(GOAL OF THE EXERCISE) Copy out the line bearing "The first step" and all the lines after it, to the very end of the material below, exactly as written.

(ENTRIES SHOWN)
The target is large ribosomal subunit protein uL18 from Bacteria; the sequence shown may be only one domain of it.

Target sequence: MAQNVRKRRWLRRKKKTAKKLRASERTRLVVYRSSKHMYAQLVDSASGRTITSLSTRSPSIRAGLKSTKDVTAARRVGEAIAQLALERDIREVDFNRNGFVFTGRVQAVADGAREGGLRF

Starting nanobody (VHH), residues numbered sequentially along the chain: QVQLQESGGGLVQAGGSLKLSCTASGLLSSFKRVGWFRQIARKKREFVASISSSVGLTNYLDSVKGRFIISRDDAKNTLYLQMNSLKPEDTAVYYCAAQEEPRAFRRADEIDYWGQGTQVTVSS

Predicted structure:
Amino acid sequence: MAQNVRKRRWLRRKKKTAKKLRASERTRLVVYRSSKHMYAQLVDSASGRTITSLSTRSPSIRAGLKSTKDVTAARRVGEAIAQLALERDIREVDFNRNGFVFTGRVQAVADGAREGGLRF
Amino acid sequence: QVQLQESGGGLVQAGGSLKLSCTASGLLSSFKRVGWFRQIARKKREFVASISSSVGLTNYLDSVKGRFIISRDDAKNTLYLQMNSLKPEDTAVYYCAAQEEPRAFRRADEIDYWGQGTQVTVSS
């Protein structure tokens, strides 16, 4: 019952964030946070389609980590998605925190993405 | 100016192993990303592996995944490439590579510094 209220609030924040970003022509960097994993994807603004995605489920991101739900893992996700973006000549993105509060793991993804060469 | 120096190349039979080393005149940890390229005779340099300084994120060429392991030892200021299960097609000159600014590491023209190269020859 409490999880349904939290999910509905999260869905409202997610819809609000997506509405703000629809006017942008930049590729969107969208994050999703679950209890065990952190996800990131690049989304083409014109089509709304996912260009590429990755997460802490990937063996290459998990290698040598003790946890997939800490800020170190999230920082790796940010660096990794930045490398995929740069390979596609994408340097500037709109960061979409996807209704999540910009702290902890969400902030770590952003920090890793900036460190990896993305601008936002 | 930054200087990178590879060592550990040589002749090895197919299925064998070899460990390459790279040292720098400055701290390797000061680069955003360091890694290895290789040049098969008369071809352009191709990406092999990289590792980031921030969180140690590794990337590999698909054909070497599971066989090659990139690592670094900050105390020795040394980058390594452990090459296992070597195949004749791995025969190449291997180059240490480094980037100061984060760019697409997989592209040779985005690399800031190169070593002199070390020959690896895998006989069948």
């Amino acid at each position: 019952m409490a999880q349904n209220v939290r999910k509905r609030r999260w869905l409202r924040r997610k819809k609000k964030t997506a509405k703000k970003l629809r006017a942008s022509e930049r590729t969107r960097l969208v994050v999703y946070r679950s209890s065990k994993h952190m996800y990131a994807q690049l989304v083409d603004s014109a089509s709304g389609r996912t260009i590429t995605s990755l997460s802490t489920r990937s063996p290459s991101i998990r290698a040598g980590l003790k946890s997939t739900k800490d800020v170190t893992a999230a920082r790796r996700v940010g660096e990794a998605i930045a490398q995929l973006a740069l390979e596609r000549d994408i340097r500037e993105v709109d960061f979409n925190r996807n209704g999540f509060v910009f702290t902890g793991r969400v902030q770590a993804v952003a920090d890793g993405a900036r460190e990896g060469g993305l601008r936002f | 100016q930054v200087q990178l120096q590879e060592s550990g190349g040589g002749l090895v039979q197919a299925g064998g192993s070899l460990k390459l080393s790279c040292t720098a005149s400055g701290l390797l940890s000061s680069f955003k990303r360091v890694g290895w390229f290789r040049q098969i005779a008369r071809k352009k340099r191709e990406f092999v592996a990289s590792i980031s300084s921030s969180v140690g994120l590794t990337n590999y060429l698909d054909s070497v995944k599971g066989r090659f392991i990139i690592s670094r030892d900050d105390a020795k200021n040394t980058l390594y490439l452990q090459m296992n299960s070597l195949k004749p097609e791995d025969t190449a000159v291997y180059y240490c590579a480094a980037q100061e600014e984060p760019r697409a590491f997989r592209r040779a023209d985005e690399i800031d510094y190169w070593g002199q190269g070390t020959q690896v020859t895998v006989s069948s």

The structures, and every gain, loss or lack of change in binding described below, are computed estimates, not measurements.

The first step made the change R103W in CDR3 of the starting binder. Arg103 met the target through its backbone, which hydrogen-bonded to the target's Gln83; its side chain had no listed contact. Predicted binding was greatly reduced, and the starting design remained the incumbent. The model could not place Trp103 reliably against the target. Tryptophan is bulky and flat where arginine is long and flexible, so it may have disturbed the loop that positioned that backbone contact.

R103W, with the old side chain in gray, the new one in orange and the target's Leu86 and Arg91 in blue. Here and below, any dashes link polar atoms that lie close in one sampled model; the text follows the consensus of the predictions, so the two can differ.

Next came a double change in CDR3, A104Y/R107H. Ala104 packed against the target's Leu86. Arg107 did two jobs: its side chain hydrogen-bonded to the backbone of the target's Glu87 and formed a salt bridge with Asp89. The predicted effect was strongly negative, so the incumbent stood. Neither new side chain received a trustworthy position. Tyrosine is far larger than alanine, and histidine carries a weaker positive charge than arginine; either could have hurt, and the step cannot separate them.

(WRITTEN RESPONSE)
The first step made the change R103W in CDR3 of the starting binder. Arg103 met the target through its backbone, which hydrogen-bonded to the target's Gln83; its side chain had no listed contact. Predicted binding was greatly reduced, and the starting design remained the incumbent. The model could not place Trp103 reliably against the target. Tryptophan is bulky and flat where arginine is long and flexible, so it may have disturbed the loop that positioned that backbone contact.

R103W, with the old side chain in gray, the new one in orange and the target's Leu86 and Arg91 in blue. Here and below, any dashes link polar atoms that lie close in one sampled model; the text follows the consensus of the predictions, so the two can differ.

Next came a double change in CDR3, A104Y/R107H. Ala104 packed against the target's Leu86. Arg107 did two jobs: its side chain hydrogen-bonded to the backbone of the target's Glu87 and formed a salt bridge with Asp89. The predicted effect was strongly negative, so the incumbent stood. Neither new side chain received a trustworthy position. Tyrosine is far larger than alanine, and histidine carries a weaker positive charge than arginine; either could have hurt, and the step cannot separate them.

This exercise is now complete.